There are numerous reasons why these things won’t happen, at least any time soon. But here’s one idea for how future crowdfunding-based models could work.
Theoretical possibilities
Alex Tabarrok, economist and Marginal Revolution University co-founder, published a paper two decades ago that put forward a solution to the free rider problem in market provision of public goods – a problem because public goods are non-excludable (you can’t stop people who haven’t paid from using them) and non-rivalrous (one person’s use doesn’t impinge on someone else’s).
Social care, scientific research and schooling are not public goods – you can exclude people, and if one person is taking a school place or a carer’s time, someone else can’t. But Tabarrok’s solution – the dominant assurance contract – solves another issue at the same time: the forced rider.
A forced rider is someone who has to pay for a service even if they don’t benefit from that service. Perhaps people endure being forced riders because we all think things like schools or social care should be provided, and there’s no way of providing them, save the state. So even if the process is inefficient and often seemingly unfair, we put up with it.
The dominant assurance contract is an example of an alternative way. In a traditional assurance contract, people pledge to fund a public good, provided enough other people pledge to fund it too. No money is taken unless enough backers come in and fund. This is already the norm on donation and rewards-based crowdfunding platforms like Kickstarter.

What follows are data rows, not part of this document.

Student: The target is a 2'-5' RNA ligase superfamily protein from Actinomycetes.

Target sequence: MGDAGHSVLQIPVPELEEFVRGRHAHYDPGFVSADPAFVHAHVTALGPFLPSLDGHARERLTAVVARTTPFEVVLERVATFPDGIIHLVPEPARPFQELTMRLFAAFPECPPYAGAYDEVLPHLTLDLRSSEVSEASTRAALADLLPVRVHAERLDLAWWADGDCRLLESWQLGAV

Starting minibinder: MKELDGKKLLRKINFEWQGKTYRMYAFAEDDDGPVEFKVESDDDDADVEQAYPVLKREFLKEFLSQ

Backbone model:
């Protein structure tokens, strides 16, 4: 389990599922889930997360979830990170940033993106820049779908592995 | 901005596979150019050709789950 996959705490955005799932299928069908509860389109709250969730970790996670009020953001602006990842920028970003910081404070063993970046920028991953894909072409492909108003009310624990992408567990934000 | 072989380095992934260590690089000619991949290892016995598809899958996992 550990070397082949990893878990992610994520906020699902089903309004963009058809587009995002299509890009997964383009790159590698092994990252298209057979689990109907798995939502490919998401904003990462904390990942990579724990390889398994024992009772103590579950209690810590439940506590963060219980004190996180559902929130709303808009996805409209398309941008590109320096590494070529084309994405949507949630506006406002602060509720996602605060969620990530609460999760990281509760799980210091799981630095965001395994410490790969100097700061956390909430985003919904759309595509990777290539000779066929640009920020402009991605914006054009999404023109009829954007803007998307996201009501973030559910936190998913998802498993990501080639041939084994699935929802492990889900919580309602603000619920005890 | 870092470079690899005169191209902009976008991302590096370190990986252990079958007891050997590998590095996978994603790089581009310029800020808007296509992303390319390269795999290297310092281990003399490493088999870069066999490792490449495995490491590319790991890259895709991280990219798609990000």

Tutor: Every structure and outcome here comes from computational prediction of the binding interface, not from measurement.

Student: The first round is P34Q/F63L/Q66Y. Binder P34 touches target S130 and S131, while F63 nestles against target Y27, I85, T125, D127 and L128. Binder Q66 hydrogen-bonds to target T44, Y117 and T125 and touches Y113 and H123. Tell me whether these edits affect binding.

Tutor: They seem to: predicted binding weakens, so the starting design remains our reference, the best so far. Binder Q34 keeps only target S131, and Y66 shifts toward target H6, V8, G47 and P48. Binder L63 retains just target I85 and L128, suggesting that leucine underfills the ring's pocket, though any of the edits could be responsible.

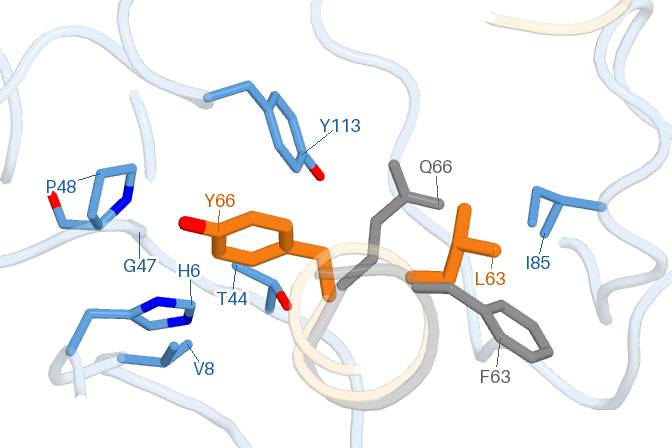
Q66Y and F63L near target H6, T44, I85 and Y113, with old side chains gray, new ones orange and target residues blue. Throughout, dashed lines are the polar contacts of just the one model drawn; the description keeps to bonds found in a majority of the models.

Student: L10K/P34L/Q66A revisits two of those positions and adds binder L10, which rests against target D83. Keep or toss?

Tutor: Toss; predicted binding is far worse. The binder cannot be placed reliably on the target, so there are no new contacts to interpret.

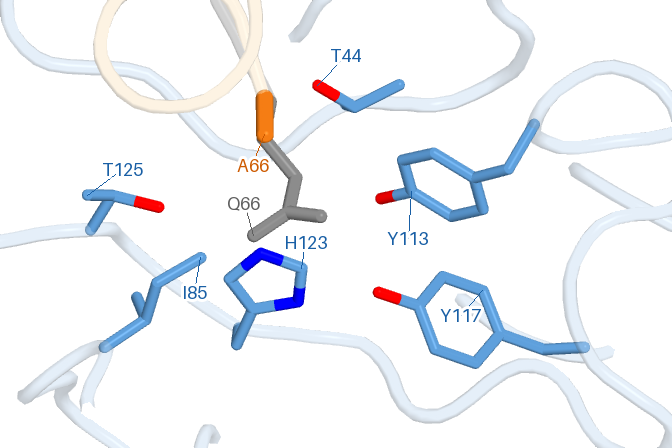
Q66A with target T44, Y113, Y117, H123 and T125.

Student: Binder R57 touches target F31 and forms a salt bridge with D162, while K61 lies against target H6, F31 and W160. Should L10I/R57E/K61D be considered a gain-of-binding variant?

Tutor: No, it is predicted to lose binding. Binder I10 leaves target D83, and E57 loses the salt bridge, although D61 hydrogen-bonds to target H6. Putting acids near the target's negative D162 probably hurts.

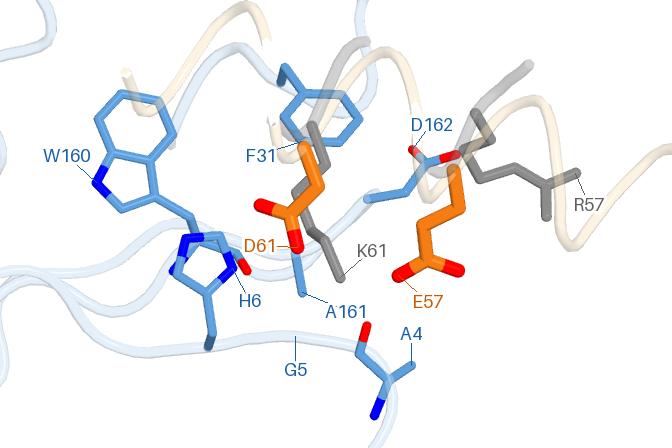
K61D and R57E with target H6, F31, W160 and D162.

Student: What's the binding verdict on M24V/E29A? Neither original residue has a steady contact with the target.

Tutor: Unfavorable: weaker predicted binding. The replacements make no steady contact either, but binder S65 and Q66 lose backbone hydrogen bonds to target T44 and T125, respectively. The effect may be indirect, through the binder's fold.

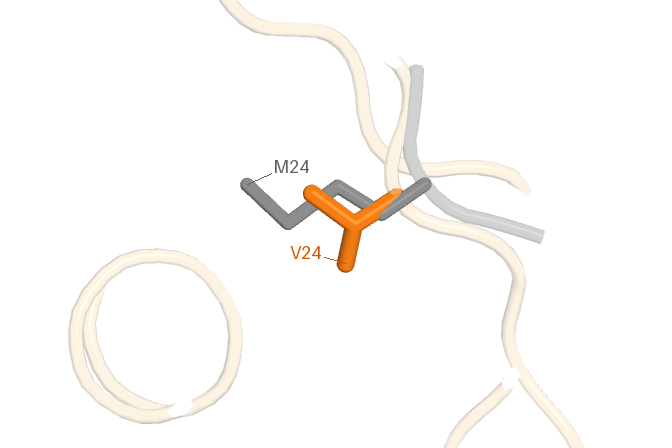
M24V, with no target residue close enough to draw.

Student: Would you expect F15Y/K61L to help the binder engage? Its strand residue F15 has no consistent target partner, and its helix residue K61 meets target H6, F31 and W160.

A dominant assurance contract adds a layer: the individual or company agreeing to produce the product or public good if a funding target is reached also agrees to do so on the grounds that, if x or fewer people pledge, they will pay out a sum of money (“prize”) to those who did. As Tabarrok says: “pledging is now a no-lose proposition – if enough people pledge you get the public good and if not enough pledge you get the prize.”
Harvard researcher Jameson Quinn trialled Tabarrok’s idea in 2013, raising money for The Center for Election Science. Each backer agreed to give $60 if 20 or more pledged. If fewer than 20 did, Quinn would give them $5 each, and they would pay nothing. It worked. The final three pledges only came in the last half an hour, but the prospect of potentially getting $5 for nothing meant that, even for the least interested, there was an incentive to participate in the fundraise.
Having a go
Crowdfunding technology is evolving all the time, with more data analysis and increasingly sophisticated interactions being built in. And complementary technologies like smart contracts, which execute automatically based on pre-defined rules, are already in use.
Not everyone who needs a public service can pay. But a lot of people could pay a bit, and there are people who could be incentivised – rather than forced – to pay more. And crucially, funds can go direct to a provider on behalf of a recipient, rather than be re-routed via a centralised body that takes a slice and makes decisions on others’ behalf.
The right models could mean roads and airports funded by people near them or who use them; competing schools that lower the cost of education while raising standards; more policemen where people feel unsafe.
With an estimated adult social care funding gap of £3bn by the end of this parliament, isn’t it time to turn to technology and make the provision of services more efficient, cheaper, more accurate, and fairer?